In EMSolution, COIL can be created and defined as a hexahedral mesh. Hereafter, COIL defined by a mesh is referred to as Meshed COIL.
The model shown in Fig. 1 is created as follows: First, a quadrilateral coil cross-sectional shape is created. Next, it is extruded along the length of the coil to create a hexahedral element.
The cross section does not necessarily have to be rectangular and can be distorted. However, the four nodes on the bottom and top surfaces of the hexahedral element must be in one plane. If the upper and lower surfaces are not on one plane, the calculation can still be performed, but strictly speaking, current continuity may not be satisfied. The mesh defined in this way is stored in the file "COIL_geom.xxx" as an input file. The .xxx extension depends on the INPUT_MESH_FILE in "input. 10. input/output file”. If the geometry can be expressed by ARC or GCE, it is better to use them to obtain a more accurate solution since they are calculated analytically.
Fig.2 and 3 show the magnetic field on the center plane obtained by current integration. The definition of Meshed COIL is described in the definition of COIL as well as GCE, ARC, etc. When CALC_IND is set to 1, the inductance is calculated and included in the circuit calculation. The results of the electromagnetic force calculation for COIL are shown in Fig. 4. Although only the self-force of COIL is calculated in this calculation, electromagnetic force calculations that include the contribution of conductors and magnetic materials are also possible by combining the finite element method.

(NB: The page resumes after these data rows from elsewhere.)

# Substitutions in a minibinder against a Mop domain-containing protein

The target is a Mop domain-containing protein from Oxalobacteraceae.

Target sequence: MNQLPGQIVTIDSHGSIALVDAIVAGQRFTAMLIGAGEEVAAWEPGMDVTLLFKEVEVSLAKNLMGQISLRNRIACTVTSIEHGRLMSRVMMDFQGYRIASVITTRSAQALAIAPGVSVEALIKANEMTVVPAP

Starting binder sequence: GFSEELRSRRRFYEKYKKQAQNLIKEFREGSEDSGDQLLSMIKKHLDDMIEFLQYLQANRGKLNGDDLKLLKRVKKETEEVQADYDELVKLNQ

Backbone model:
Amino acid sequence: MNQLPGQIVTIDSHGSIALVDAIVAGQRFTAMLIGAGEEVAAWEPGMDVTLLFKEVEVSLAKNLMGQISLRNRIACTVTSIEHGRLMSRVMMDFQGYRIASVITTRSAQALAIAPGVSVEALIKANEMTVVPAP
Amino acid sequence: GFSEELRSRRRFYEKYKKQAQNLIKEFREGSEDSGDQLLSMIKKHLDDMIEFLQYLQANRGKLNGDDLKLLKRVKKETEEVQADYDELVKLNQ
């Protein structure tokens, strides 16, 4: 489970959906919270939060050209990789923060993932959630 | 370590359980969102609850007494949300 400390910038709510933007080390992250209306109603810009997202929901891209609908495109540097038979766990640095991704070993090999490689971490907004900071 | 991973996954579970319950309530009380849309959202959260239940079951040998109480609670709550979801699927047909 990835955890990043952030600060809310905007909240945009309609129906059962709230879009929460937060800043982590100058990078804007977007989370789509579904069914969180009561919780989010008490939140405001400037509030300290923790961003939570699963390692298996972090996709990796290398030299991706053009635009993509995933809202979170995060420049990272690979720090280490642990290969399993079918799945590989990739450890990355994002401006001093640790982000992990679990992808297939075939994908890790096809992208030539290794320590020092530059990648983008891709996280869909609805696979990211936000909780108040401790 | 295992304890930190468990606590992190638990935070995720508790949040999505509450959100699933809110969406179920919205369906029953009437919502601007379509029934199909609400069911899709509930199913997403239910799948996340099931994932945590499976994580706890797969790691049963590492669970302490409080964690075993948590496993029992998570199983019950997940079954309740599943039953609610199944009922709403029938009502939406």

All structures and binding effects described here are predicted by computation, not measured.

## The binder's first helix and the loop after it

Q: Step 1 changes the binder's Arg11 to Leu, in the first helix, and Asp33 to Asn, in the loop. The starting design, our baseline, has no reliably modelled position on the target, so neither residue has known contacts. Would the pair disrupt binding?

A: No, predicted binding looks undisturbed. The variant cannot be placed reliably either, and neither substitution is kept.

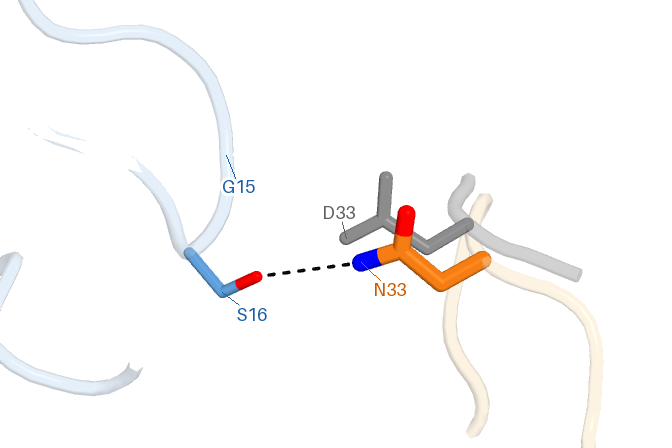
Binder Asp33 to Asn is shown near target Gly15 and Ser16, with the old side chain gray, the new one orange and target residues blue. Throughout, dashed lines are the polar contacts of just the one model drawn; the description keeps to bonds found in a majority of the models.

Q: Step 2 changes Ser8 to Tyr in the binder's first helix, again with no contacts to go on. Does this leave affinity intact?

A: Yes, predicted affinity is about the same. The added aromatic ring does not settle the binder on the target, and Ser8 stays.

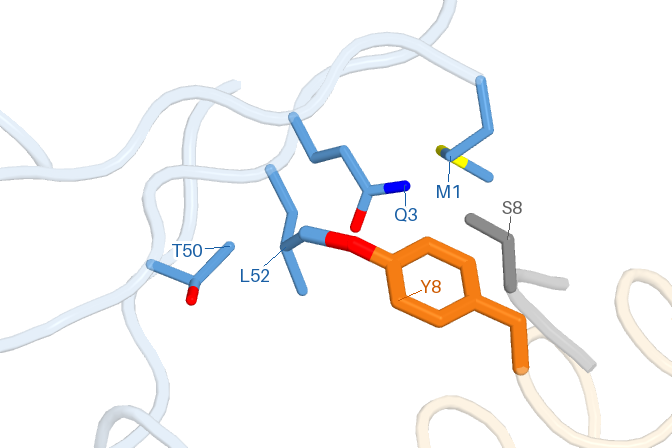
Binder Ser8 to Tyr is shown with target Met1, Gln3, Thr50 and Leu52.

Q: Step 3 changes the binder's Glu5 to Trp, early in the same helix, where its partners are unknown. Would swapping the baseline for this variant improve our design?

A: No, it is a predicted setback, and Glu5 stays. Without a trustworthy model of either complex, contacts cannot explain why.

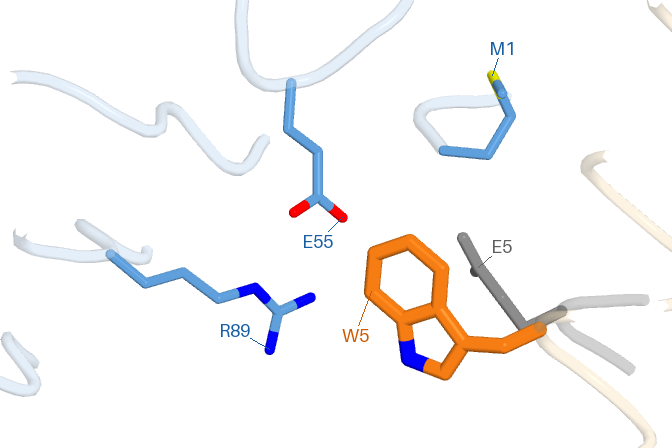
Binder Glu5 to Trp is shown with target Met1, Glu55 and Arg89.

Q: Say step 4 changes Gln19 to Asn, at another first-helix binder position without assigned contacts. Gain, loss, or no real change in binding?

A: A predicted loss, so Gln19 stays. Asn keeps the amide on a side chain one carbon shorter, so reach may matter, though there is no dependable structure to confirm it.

For inductance and electromagnetic force calculations, you can specify the number of Gaussian integration points in the element cross section (NX, NY) and Gaussian integration points in the current direction (NZ). Setting NZ=0 performs an adaptive calculation that automatically determines the number of integrals in the current direction. Table I shows the results of inductance calculations with these parameters. In this example, NX=NY=NZ=3 seems to be sufficient. As the number of hexahedral elements increases, the computation time increases (the computation time for inductance is proportional to the square of the number of elements). In addition, when used as a magnetic field source in a reduced potential region, integration at the boundary surface is required, which can be very time-consuming. This problem can be avoided by using the restart function. Since this calculation and inductance calculations are performed in the MAKE_SYSTEM_MATRICES process, it is possible to calculate the inductance first, and enter the inductance as a circuit constant in NETWORK or CIRCUIT and then to make calculation with the CALC_IND option set to 0. (This saves calculation time.)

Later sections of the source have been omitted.